■ WORK INSTRUCTION:
Restate the listing below exactly, images excluded.

■ INPUT DATA:

====================

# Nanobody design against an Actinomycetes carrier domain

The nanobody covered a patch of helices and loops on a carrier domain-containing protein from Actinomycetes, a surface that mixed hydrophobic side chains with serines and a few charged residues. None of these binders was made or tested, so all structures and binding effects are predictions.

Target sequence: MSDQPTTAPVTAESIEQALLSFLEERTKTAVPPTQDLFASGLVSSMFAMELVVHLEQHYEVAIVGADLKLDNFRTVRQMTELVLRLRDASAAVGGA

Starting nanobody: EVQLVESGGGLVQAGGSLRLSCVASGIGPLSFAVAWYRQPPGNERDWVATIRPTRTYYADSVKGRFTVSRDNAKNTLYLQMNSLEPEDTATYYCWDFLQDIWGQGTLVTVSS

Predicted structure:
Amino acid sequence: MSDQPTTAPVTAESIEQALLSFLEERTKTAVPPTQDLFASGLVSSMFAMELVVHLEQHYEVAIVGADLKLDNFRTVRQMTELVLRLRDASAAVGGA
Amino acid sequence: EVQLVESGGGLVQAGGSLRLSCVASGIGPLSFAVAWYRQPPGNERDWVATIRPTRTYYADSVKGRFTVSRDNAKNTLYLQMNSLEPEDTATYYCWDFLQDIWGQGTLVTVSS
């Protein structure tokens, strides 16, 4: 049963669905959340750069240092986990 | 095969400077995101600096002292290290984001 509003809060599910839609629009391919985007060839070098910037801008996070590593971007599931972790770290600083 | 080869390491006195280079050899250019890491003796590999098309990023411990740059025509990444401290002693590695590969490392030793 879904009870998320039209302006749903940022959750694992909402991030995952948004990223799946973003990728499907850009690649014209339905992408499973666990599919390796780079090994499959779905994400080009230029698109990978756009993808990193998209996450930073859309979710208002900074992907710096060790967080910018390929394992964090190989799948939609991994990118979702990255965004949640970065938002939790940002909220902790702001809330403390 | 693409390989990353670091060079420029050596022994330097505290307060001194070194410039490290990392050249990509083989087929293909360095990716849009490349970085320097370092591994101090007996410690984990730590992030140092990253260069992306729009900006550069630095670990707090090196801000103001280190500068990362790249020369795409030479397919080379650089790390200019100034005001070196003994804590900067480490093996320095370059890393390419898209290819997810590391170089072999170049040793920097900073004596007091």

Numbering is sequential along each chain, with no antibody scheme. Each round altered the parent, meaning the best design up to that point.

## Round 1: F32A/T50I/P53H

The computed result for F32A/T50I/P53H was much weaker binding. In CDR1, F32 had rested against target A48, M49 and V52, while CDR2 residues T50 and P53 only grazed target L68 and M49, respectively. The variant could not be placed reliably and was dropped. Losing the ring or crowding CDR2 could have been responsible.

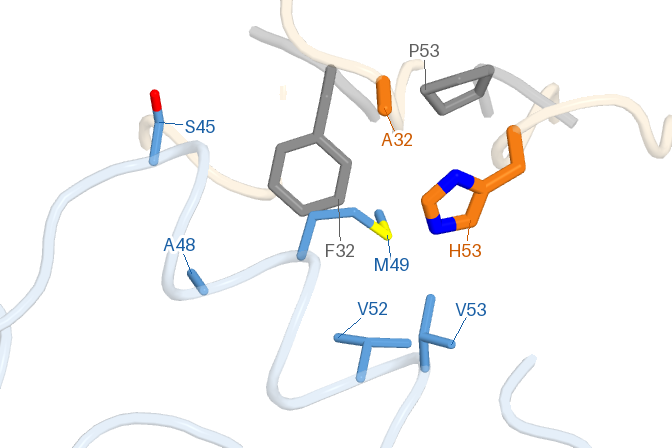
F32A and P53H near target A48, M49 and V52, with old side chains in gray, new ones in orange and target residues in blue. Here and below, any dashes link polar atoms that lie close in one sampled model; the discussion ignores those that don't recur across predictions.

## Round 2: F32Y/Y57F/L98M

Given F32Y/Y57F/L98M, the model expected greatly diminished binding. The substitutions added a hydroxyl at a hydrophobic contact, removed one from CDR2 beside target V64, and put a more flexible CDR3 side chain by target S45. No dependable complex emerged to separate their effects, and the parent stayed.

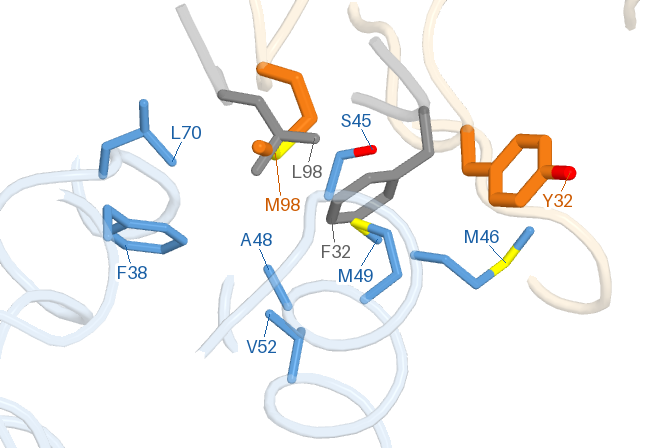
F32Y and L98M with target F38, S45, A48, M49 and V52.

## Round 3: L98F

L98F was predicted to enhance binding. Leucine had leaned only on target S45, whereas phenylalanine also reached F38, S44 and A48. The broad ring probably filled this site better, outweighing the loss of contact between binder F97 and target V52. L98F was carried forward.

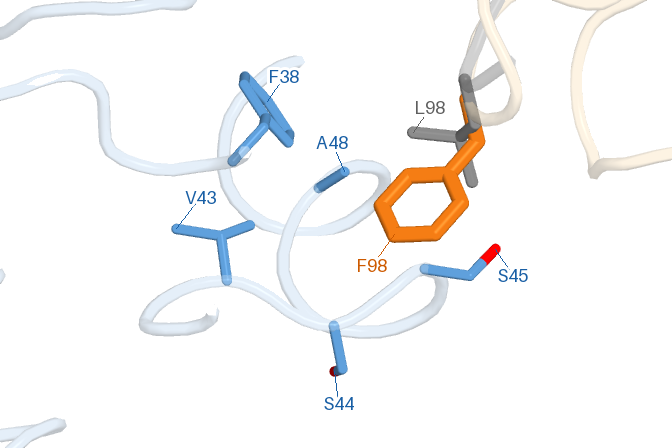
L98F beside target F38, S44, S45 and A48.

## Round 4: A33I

====================

■ RESPONSE TO THE EXERCISE:
# Nanobody design against an Actinomycetes carrier domain

The nanobody covered a patch of helices and loops on a carrier domain-containing protein from Actinomycetes, a surface that mixed hydrophobic side chains with serines and a few charged residues. None of these binders was made or tested, so all structures and binding effects are predictions.

Target sequence: MSDQPTTAPVTAESIEQALLSFLEERTKTAVPPTQDLFASGLVSSMFAMELVVHLEQHYEVAIVGADLKLDNFRTVRQMTELVLRLRDASAAVGGA

Starting nanobody: EVQLVESGGGLVQAGGSLRLSCVASGIGPLSFAVAWYRQPPGNERDWVATIRPTRTYYADSVKGRFTVSRDNAKNTLYLQMNSLEPEDTATYYCWDFLQDIWGQGTLVTVSS

Predicted structure:
Amino acid sequence: MSDQPTTAPVTAESIEQALLSFLEERTKTAVPPTQDLFASGLVSSMFAMELVVHLEQHYEVAIVGADLKLDNFRTVRQMTELVLRLRDASAAVGGA
Amino acid sequence: EVQLVESGGGLVQAGGSLRLSCVASGIGPLSFAVAWYRQPPGNERDWVATIRPTRTYYADSVKGRFTVSRDNAKNTLYLQMNSLEPEDTATYYCWDFLQDIWGQGTLVTVSS
């Protein structure tokens, strides 16, 4: 049963669905959340750069240092986990 | 095969400077995101600096002292290290984001 509003809060599910839609629009391919985007060839070098910037801008996070590593971007599931972790770290600083 | 080869390491006195280079050899250019890491003796590999098309990023411990740059025509990444401290002693590695590969490392030793 879904009870998320039209302006749903940022959750694992909402991030995952948004990223799946973003990728499907850009690649014209339905992408499973666990599919390796780079090994499959779905994400080009230029698109990978756009993808990193998209996450930073859309979710208002900074992907710096060790967080910018390929394992964090190989799948939609991994990118979702990255965004949640970065938002939790940002909220902790702001809330403390 | 693409390989990353670091060079420029050596022994330097505290307060001194070194410039490290990392050249990509083989087929293909360095990716849009490349970085320097370092591994101090007996410690984990730590992030140092990253260069992306729009900006550069630095670990707090090196801000103001280190500068990362790249020369795409030479397919080379650089790390200019100034005001070196003994804590900067480490093996320095370059890393390419898209290819997810590391170089072999170049040793920097900073004596007091």

Numbering is sequential along each chain, with no antibody scheme. Each round altered the parent, meaning the best design up to that point.

## Round 1: F32A/T50I/P53H

The computed result for F32A/T50I/P53H was much weaker binding. In CDR1, F32 had rested against target A48, M49 and V52, while CDR2 residues T50 and P53 only grazed target L68 and M49, respectively. The variant could not be placed reliably and was dropped. Losing the ring or crowding CDR2 could have been responsible.

F32A and P53H near target A48, M49 and V52, with old side chains in gray, new ones in orange and target residues in blue. Here and below, any dashes link polar atoms that lie close in one sampled model; the discussion ignores those that don't recur across predictions.

## Round 2: F32Y/Y57F/L98M

Given F32Y/Y57F/L98M, the model expected greatly diminished binding. The substitutions added a hydroxyl at a hydrophobic contact, removed one from CDR2 beside target V64, and put a more flexible CDR3 side chain by target S45. No dependable complex emerged to separate their effects, and the parent stayed.

F32Y and L98M with target F38, S45, A48, M49 and V52.

## Round 3: L98F

L98F was predicted to enhance binding. Leucine had leaned only on target S45, whereas phenylalanine also reached F38, S44 and A48. The broad ring probably filled this site better, outweighing the loss of contact between binder F97 and target V52. L98F was carried forward.

L98F beside target F38, S44, S45 and A48.

## Round 4: A33I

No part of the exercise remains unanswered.